The study, “Epidemiology and Risk Factors of Nonalcoholic Fatty Liver Disease Among Patients with Inflammatory Bowel Disease,” was published in Inflammatory Bowel Diseases, the official journal of the Crohn’s & Colitis Foundation.

IBD is chronic inflammation of all or part of the digestive tract. NAFLD is caused by fat accumulating in the liver.

Researchers examined the metabolic risk factors obesity, diabetes, high blood pressure, and hyperlipidemia in patients with IBD, NAFLD, and both. Such factors arise rom abnormalities in the processes that keep the body’s cells healthy and working properly. The abnormalities put people at risk of a particular disease, in this case NAFLD.

The research started with a finding that 56, or 13 percent, of 421 IBD patients at Houston Methodist Hospital also had NAFLD. The research team then examined two additional groups of 56 patients each.
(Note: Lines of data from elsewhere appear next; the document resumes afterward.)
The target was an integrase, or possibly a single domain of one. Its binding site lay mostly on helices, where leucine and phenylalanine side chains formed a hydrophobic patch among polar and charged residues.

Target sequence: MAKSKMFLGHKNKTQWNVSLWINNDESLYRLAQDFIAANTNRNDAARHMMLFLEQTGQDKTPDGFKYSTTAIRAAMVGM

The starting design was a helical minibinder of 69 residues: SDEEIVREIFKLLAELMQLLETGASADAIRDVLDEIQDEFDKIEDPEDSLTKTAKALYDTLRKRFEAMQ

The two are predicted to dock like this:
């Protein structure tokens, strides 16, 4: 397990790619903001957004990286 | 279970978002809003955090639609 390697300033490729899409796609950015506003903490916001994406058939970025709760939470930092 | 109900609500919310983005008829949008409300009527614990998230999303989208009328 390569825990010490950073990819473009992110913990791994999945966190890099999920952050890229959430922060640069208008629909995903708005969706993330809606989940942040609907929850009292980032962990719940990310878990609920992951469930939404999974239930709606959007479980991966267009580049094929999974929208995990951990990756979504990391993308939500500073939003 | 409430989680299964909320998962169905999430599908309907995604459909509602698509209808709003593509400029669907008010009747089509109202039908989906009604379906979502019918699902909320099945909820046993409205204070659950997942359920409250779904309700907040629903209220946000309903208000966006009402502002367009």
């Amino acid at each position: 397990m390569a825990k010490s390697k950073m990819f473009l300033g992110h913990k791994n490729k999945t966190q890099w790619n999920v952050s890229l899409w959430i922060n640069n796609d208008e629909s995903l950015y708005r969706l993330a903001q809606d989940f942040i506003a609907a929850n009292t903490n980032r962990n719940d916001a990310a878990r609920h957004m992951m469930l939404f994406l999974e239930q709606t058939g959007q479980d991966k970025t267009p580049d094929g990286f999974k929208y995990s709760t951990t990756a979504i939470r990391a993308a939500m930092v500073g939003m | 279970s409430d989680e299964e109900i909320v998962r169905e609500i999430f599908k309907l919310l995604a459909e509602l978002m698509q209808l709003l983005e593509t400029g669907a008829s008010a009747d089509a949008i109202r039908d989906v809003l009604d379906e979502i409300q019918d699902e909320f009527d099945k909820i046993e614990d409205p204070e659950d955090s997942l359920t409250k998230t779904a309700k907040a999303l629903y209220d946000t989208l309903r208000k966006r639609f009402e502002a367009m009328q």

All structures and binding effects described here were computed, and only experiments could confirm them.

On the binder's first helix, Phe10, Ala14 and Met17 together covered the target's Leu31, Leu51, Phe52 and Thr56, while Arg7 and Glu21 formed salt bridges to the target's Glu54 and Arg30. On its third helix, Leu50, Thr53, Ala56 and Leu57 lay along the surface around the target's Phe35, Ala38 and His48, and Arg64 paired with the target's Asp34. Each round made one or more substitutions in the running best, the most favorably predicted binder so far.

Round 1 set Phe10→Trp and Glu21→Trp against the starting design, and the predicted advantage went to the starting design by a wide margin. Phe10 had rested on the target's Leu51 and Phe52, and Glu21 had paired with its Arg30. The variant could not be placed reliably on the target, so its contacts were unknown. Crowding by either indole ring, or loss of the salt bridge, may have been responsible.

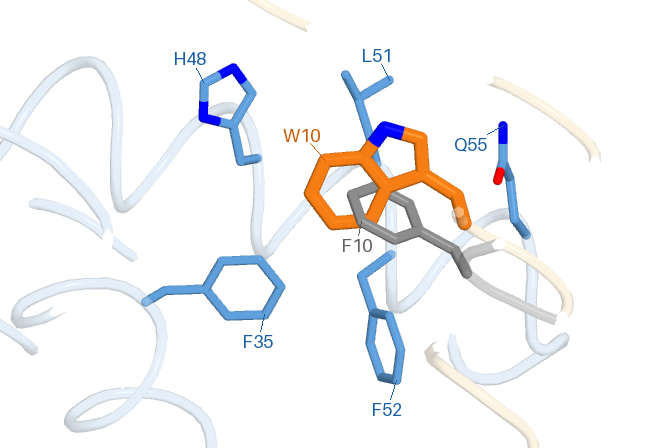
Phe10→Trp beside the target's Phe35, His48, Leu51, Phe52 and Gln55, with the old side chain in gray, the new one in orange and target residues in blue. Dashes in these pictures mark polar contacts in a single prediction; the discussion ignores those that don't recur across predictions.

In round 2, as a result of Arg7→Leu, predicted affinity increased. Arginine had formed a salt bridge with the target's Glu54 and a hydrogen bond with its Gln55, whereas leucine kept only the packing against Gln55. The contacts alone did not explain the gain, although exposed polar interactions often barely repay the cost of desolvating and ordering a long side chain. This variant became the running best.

One group had IBD alone, and one had NAFLD alone. The researchers matched these controls by age and general time of disease diagnosis.

Compared with patients with IBD alone, those with IBD and NAFLD were an average of 10 years older and had higher body mass index readings. The index conveys whether a person is underweight, normal, overweight, or obese.

Patients with both IBD and NAFLD also tended to have had IBD longer than patients with IBD alone — an average of 20 years, versus 10. In addition, the IBD-NAFLD group tended to be obese and have diabetes.

Another findings was that fewer people with both IBD and NAFLD were obese, or had diabetes, high blood pressure, or hyperlipidemia, than those with NAFLD alone.

IBD patients with NAFLD had longer disease duration of IBD and developed NAFLD with fewer metabolic risk factors than patients with NAFLD only,” the researchers wrote.

“Our findings suggest that just having inflammatory bowel disease doesn’t prevent you from getting fatty liver disease,” Bincy Abraham, director of the inflammatory bowel disease program at Houston Methodist Hospital, said in a news release. “We need to study a broader patient population to not only validate these findings but also determine other factors, such as inflammatory cytokines, that may contribute to the development of fatty liver in the IBD population.”